(Collected data entries)
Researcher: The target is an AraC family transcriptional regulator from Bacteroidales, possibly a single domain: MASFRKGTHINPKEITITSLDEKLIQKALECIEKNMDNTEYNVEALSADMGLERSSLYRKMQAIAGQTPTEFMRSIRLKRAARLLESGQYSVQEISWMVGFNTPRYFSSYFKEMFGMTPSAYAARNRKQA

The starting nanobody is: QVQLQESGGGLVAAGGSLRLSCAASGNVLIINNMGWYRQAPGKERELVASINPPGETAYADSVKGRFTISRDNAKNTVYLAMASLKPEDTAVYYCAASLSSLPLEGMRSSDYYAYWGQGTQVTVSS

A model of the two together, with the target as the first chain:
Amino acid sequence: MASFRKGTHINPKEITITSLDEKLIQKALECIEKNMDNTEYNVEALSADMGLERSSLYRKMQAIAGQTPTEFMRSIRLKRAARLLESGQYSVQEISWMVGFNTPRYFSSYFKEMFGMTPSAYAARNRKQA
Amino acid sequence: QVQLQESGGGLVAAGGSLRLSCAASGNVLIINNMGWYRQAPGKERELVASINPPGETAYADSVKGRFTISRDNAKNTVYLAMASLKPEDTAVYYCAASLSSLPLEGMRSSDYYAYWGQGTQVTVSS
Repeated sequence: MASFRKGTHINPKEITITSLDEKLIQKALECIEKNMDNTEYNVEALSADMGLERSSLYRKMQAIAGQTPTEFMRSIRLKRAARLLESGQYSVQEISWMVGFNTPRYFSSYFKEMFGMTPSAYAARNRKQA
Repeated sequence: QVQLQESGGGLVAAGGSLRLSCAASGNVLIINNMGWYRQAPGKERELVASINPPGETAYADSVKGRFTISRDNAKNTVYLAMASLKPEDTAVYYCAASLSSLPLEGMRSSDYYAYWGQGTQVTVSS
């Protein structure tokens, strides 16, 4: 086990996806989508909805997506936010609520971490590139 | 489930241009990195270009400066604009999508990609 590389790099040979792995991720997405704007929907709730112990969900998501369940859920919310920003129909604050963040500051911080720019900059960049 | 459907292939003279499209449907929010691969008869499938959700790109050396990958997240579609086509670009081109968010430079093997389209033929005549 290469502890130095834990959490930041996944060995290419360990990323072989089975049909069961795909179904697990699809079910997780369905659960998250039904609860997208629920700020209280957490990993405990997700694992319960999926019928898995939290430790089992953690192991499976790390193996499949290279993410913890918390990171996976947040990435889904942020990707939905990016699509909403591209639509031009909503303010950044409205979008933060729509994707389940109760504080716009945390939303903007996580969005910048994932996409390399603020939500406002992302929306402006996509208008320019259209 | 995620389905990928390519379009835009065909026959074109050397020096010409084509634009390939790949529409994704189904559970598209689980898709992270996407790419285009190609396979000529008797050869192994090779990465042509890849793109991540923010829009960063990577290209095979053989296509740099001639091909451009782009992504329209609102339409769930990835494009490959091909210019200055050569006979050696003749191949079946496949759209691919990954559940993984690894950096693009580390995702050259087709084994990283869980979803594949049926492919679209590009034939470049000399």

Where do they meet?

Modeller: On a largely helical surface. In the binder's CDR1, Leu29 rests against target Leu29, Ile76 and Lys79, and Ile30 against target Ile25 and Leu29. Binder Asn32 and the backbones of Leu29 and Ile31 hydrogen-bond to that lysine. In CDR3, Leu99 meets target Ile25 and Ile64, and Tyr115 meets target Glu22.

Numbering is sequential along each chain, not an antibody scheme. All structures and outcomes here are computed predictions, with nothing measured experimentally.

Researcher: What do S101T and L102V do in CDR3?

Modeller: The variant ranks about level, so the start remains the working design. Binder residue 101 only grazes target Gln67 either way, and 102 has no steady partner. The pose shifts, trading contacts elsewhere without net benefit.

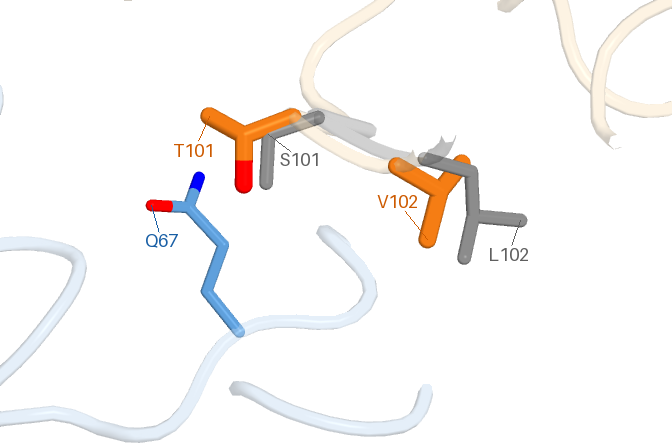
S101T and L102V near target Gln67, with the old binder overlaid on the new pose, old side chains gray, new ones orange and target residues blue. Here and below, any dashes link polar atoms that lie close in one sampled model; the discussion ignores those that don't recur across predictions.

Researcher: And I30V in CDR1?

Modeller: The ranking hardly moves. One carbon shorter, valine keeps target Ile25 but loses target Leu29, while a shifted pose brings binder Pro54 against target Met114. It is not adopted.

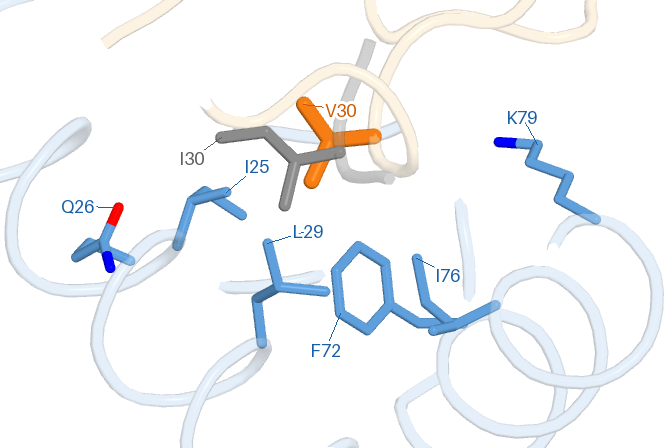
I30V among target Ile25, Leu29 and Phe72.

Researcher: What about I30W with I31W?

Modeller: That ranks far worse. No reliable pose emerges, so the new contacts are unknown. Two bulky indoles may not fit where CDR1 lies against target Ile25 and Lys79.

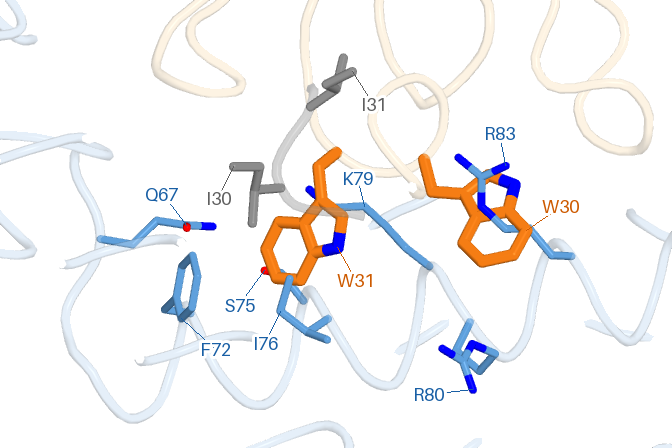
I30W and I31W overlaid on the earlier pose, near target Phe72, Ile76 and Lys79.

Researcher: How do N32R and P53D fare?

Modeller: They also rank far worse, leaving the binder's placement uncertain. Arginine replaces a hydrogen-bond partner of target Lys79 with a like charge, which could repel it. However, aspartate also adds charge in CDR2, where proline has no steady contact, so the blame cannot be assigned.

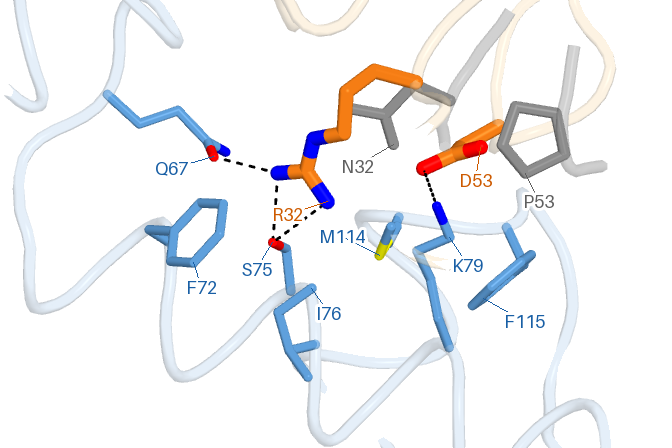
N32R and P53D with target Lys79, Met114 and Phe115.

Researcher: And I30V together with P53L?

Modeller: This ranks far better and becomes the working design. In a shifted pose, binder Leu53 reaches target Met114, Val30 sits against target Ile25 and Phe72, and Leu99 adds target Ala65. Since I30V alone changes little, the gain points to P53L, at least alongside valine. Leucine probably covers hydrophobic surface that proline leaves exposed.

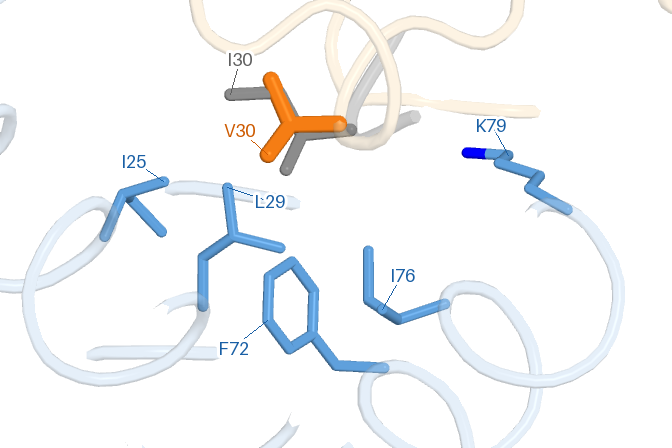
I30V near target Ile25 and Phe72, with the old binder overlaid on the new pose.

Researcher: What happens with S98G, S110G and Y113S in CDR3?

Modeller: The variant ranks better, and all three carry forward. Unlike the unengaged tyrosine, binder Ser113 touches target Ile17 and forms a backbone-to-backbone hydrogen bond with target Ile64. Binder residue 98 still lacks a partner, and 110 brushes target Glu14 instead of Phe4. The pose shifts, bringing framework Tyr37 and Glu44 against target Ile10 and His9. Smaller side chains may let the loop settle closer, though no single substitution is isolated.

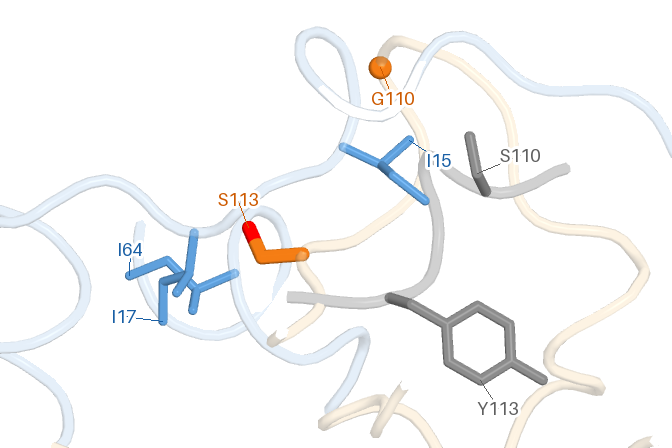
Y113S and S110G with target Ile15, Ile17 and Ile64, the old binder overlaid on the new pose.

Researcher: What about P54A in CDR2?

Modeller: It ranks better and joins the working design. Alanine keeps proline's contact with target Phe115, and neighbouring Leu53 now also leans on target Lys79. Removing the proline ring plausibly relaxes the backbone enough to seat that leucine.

> Directions: Please copy each line of the records above in which the word "adds" can be found.

> Response below:
Modeller: They also rank far worse, leaving the binder's placement uncertain. Arginine replaces a hydrogen-bond partner of target Lys79 with a like charge, which could repel it. However, aspartate also adds charge in CDR2, where proline has no steady contact, so the blame cannot be assigned.
Modeller: This ranks far better and becomes the working design. In a shifted pose, binder Leu53 reaches target Met114, Val30 sits against target Ile25 and Phe72, and Leu99 adds target Ala65. Since I30V alone changes little, the gain points to P53L, at least alongside valine. Leucine probably covers hydrophobic surface that proline leaves exposed.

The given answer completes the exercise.